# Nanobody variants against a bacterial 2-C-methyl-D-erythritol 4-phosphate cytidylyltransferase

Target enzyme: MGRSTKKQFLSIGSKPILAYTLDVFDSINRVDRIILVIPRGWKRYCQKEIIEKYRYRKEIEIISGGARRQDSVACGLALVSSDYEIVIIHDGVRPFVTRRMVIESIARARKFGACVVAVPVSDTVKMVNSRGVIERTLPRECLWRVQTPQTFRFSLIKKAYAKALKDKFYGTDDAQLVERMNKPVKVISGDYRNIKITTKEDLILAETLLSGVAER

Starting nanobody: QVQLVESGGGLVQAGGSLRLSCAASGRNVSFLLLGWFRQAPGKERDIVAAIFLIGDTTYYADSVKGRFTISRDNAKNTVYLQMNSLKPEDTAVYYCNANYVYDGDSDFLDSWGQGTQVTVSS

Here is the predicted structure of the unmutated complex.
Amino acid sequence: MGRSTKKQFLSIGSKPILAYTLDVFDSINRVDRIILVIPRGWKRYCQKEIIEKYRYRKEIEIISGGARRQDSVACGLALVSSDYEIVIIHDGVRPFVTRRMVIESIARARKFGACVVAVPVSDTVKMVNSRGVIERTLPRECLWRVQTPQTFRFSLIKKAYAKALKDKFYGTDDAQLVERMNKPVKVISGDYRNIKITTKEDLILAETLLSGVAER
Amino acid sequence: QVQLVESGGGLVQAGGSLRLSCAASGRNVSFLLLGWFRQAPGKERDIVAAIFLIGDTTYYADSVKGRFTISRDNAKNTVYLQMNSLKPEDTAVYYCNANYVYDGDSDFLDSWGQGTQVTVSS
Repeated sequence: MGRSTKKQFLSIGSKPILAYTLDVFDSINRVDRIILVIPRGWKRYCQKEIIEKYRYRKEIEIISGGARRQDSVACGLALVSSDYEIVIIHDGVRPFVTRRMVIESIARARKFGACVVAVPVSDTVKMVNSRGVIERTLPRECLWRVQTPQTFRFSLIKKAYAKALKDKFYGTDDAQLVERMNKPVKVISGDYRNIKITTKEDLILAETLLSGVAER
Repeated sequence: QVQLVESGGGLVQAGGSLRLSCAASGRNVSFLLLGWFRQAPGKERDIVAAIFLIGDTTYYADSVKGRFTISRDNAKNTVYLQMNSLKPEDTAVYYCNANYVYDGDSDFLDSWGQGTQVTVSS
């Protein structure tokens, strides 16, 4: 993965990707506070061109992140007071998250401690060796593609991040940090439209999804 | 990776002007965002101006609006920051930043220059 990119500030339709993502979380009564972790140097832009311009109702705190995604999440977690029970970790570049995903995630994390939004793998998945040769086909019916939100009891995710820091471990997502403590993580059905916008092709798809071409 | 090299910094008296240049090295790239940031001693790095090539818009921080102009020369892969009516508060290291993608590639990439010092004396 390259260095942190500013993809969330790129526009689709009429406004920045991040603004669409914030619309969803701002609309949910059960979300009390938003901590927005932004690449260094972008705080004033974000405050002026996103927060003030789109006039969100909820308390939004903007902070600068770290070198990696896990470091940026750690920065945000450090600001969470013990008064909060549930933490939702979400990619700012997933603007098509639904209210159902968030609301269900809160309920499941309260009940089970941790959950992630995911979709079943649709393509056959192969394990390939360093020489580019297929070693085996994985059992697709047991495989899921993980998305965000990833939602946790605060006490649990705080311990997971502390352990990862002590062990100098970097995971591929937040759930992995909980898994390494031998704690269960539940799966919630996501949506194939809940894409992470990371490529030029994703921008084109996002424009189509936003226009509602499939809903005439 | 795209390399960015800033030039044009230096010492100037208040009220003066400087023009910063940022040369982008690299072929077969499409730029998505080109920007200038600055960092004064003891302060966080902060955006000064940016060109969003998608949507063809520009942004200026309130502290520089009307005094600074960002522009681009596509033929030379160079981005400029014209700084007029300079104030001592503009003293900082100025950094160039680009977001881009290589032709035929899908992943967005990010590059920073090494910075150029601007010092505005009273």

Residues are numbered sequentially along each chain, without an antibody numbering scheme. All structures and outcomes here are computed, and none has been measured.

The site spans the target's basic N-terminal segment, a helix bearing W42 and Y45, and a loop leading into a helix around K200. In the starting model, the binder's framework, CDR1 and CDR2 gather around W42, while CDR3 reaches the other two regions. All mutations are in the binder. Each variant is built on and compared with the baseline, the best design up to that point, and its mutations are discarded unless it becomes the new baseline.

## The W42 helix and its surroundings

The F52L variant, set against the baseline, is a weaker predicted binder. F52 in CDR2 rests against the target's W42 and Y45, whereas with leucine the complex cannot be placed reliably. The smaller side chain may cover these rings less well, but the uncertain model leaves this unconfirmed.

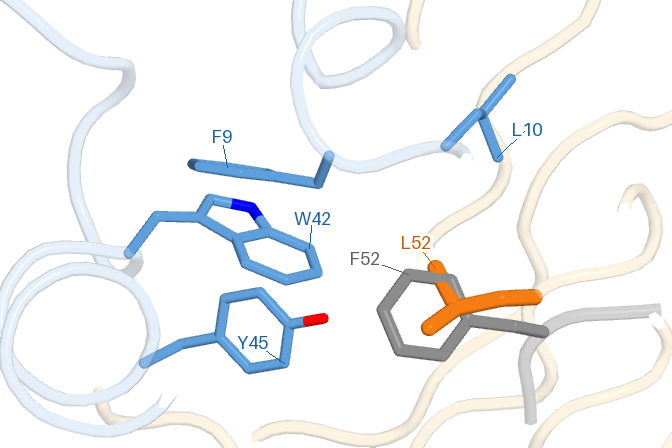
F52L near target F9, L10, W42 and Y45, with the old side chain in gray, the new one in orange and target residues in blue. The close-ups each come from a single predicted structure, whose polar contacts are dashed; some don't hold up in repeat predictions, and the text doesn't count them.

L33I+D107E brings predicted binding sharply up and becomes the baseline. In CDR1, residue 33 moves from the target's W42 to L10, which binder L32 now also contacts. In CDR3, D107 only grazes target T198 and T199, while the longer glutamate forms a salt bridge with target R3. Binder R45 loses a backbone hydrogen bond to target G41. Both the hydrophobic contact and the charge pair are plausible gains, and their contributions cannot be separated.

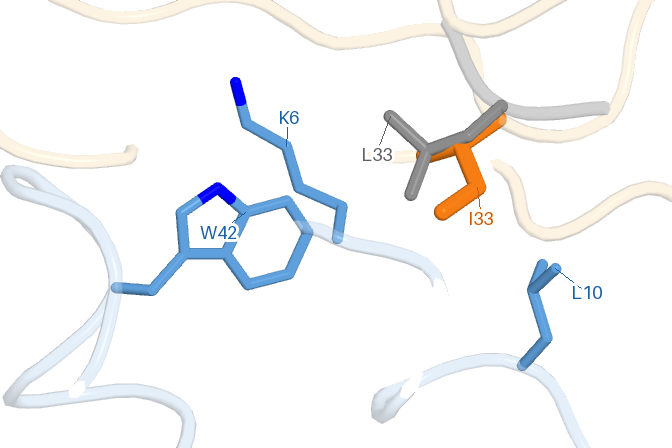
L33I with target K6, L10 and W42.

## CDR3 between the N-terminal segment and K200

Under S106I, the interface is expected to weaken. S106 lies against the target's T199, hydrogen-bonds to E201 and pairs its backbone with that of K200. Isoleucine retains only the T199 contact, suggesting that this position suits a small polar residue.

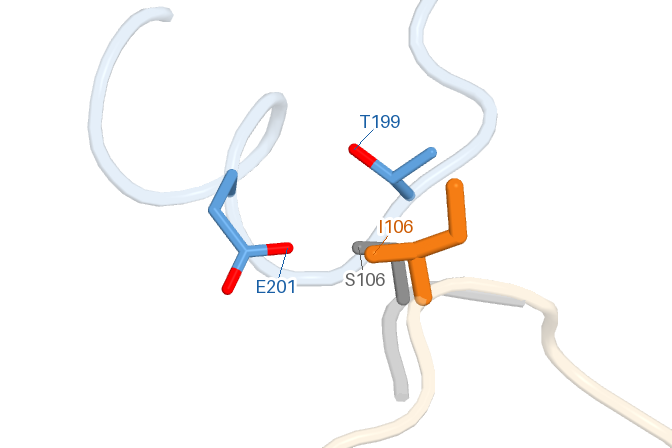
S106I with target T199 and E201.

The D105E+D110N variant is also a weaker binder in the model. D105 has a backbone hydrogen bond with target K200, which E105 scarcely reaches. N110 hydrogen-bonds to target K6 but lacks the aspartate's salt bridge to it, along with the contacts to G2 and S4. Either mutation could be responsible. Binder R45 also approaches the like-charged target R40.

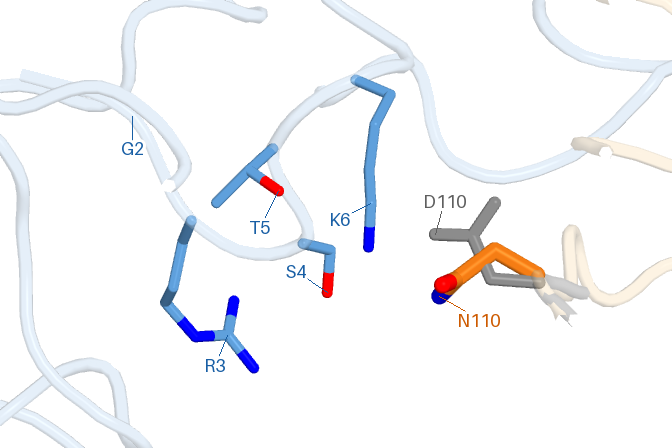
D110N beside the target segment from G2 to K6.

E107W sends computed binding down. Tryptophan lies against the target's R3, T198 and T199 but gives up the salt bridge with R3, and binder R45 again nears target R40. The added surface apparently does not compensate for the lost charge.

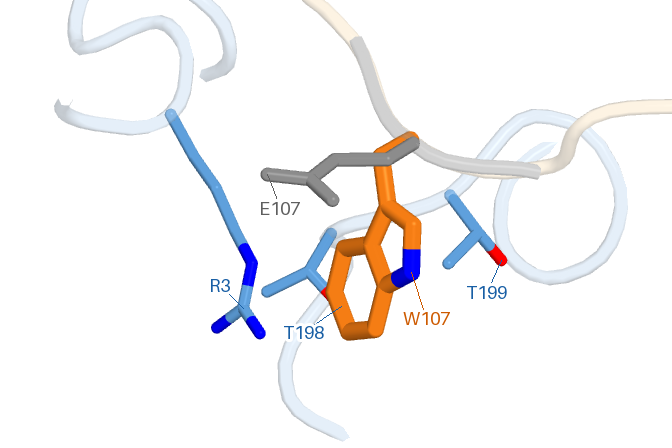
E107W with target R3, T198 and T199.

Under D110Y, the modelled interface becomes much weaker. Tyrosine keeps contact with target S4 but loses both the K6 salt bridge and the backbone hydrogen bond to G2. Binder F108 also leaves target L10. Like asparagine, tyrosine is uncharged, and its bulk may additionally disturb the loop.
+===+
■ To do ■
The result should be every entry, word for word, and no pictures.

■ Completed exercise ■
# Nanobody variants against a bacterial 2-C-methyl-D-erythritol 4-phosphate cytidylyltransferase

Target enzyme: MGRSTKKQFLSIGSKPILAYTLDVFDSINRVDRIILVIPRGWKRYCQKEIIEKYRYRKEIEIISGGARRQDSVACGLALVSSDYEIVIIHDGVRPFVTRRMVIESIARARKFGACVVAVPVSDTVKMVNSRGVIERTLPRECLWRVQTPQTFRFSLIKKAYAKALKDKFYGTDDAQLVERMNKPVKVISGDYRNIKITTKEDLILAETLLSGVAER

Starting nanobody: QVQLVESGGGLVQAGGSLRLSCAASGRNVSFLLLGWFRQAPGKERDIVAAIFLIGDTTYYADSVKGRFTISRDNAKNTVYLQMNSLKPEDTAVYYCNANYVYDGDSDFLDSWGQGTQVTVSS

Here is the predicted structure of the unmutated complex.
Amino acid sequence: MGRSTKKQFLSIGSKPILAYTLDVFDSINRVDRIILVIPRGWKRYCQKEIIEKYRYRKEIEIISGGARRQDSVACGLALVSSDYEIVIIHDGVRPFVTRRMVIESIARARKFGACVVAVPVSDTVKMVNSRGVIERTLPRECLWRVQTPQTFRFSLIKKAYAKALKDKFYGTDDAQLVERMNKPVKVISGDYRNIKITTKEDLILAETLLSGVAER
Amino acid sequence: QVQLVESGGGLVQAGGSLRLSCAASGRNVSFLLLGWFRQAPGKERDIVAAIFLIGDTTYYADSVKGRFTISRDNAKNTVYLQMNSLKPEDTAVYYCNANYVYDGDSDFLDSWGQGTQVTVSS
Repeated sequence: MGRSTKKQFLSIGSKPILAYTLDVFDSINRVDRIILVIPRGWKRYCQKEIIEKYRYRKEIEIISGGARRQDSVACGLALVSSDYEIVIIHDGVRPFVTRRMVIESIARARKFGACVVAVPVSDTVKMVNSRGVIERTLPRECLWRVQTPQTFRFSLIKKAYAKALKDKFYGTDDAQLVERMNKPVKVISGDYRNIKITTKEDLILAETLLSGVAER
Repeated sequence: QVQLVESGGGLVQAGGSLRLSCAASGRNVSFLLLGWFRQAPGKERDIVAAIFLIGDTTYYADSVKGRFTISRDNAKNTVYLQMNSLKPEDTAVYYCNANYVYDGDSDFLDSWGQGTQVTVSS
């Protein structure tokens, strides 16, 4: 993965990707506070061109992140007071998250401690060796593609991040940090439209999804 | 990776002007965002101006609006920051930043220059 990119500030339709993502979380009564972790140097832009311009109702705190995604999440977690029970970790570049995903995630994390939004793998998945040769086909019916939100009891995710820091471990997502403590993580059905916008092709798809071409 | 090299910094008296240049090295790239940031001693790095090539818009921080102009020369892969009516508060290291993608590639990439010092004396 390259260095942190500013993809969330790129526009689709009429406004920045991040603004669409914030619309969803701002609309949910059960979300009390938003901590927005932004690449260094972008705080004033974000405050002026996103927060003030789109006039969100909820308390939004903007902070600068770290070198990696896990470091940026750690920065945000450090600001969470013990008064909060549930933490939702979400990619700012997933603007098509639904209210159902968030609301269900809160309920499941309260009940089970941790959950992630995911979709079943649709393509056959192969394990390939360093020489580019297929070693085996994985059992697709047991495989899921993980998305965000990833939602946790605060006490649990705080311990997971502390352990990862002590062990100098970097995971591929937040759930992995909980898994390494031998704690269960539940799966919630996501949506194939809940894409992470990371490529030029994703921008084109996002424009189509936003226009509602499939809903005439 | 795209390399960015800033030039044009230096010492100037208040009220003066400087023009910063940022040369982008690299072929077969499409730029998505080109920007200038600055960092004064003891302060966080902060955006000064940016060109969003998608949507063809520009942004200026309130502290520089009307005094600074960002522009681009596509033929030379160079981005400029014209700084007029300079104030001592503009003293900082100025950094160039680009977001881009290589032709035929899908992943967005990010590059920073090494910075150029601007010092505005009273």

Residues are numbered sequentially along each chain, without an antibody numbering scheme. All structures and outcomes here are computed, and none has been measured.

The site spans the target's basic N-terminal segment, a helix bearing W42 and Y45, and a loop leading into a helix around K200. In the starting model, the binder's framework, CDR1 and CDR2 gather around W42, while CDR3 reaches the other two regions. All mutations are in the binder. Each variant is built on and compared with the baseline, the best design up to that point, and its mutations are discarded unless it becomes the new baseline.

## The W42 helix and its surroundings

The F52L variant, set against the baseline, is a weaker predicted binder. F52 in CDR2 rests against the target's W42 and Y45, whereas with leucine the complex cannot be placed reliably. The smaller side chain may cover these rings less well, but the uncertain model leaves this unconfirmed.

F52L near target F9, L10, W42 and Y45, with the old side chain in gray, the new one in orange and target residues in blue. The close-ups each come from a single predicted structure, whose polar contacts are dashed; some don't hold up in repeat predictions, and the text doesn't count them.

L33I+D107E brings predicted binding sharply up and becomes the baseline. In CDR1, residue 33 moves from the target's W42 to L10, which binder L32 now also contacts. In CDR3, D107 only grazes target T198 and T199, while the longer glutamate forms a salt bridge with target R3. Binder R45 loses a backbone hydrogen bond to target G41. Both the hydrophobic contact and the charge pair are plausible gains, and their contributions cannot be separated.

L33I with target K6, L10 and W42.

## CDR3 between the N-terminal segment and K200

Under S106I, the interface is expected to weaken. S106 lies against the target's T199, hydrogen-bonds to E201 and pairs its backbone with that of K200. Isoleucine retains only the T199 contact, suggesting that this position suits a small polar residue.

S106I with target T199 and E201.

The D105E+D110N variant is also a weaker binder in the model. D105 has a backbone hydrogen bond with target K200, which E105 scarcely reaches. N110 hydrogen-bonds to target K6 but lacks the aspartate's salt bridge to it, along with the contacts to G2 and S4. Either mutation could be responsible. Binder R45 also approaches the like-charged target R40.

D110N beside the target segment from G2 to K6.

E107W sends computed binding down. Tryptophan lies against the target's R3, T198 and T199 but gives up the salt bridge with R3, and binder R45 again nears target R40. The added surface apparently does not compensate for the lost charge.

E107W with target R3, T198 and T199.

Under D110Y, the modelled interface becomes much weaker. Tyrosine keeps contact with target S4 but loses both the K6 salt bridge and the backbone hydrogen bond to G2. Binder F108 also leaves target L10. Like asparagine, tyrosine is uncharged, and its bulk may additionally disturb the loop.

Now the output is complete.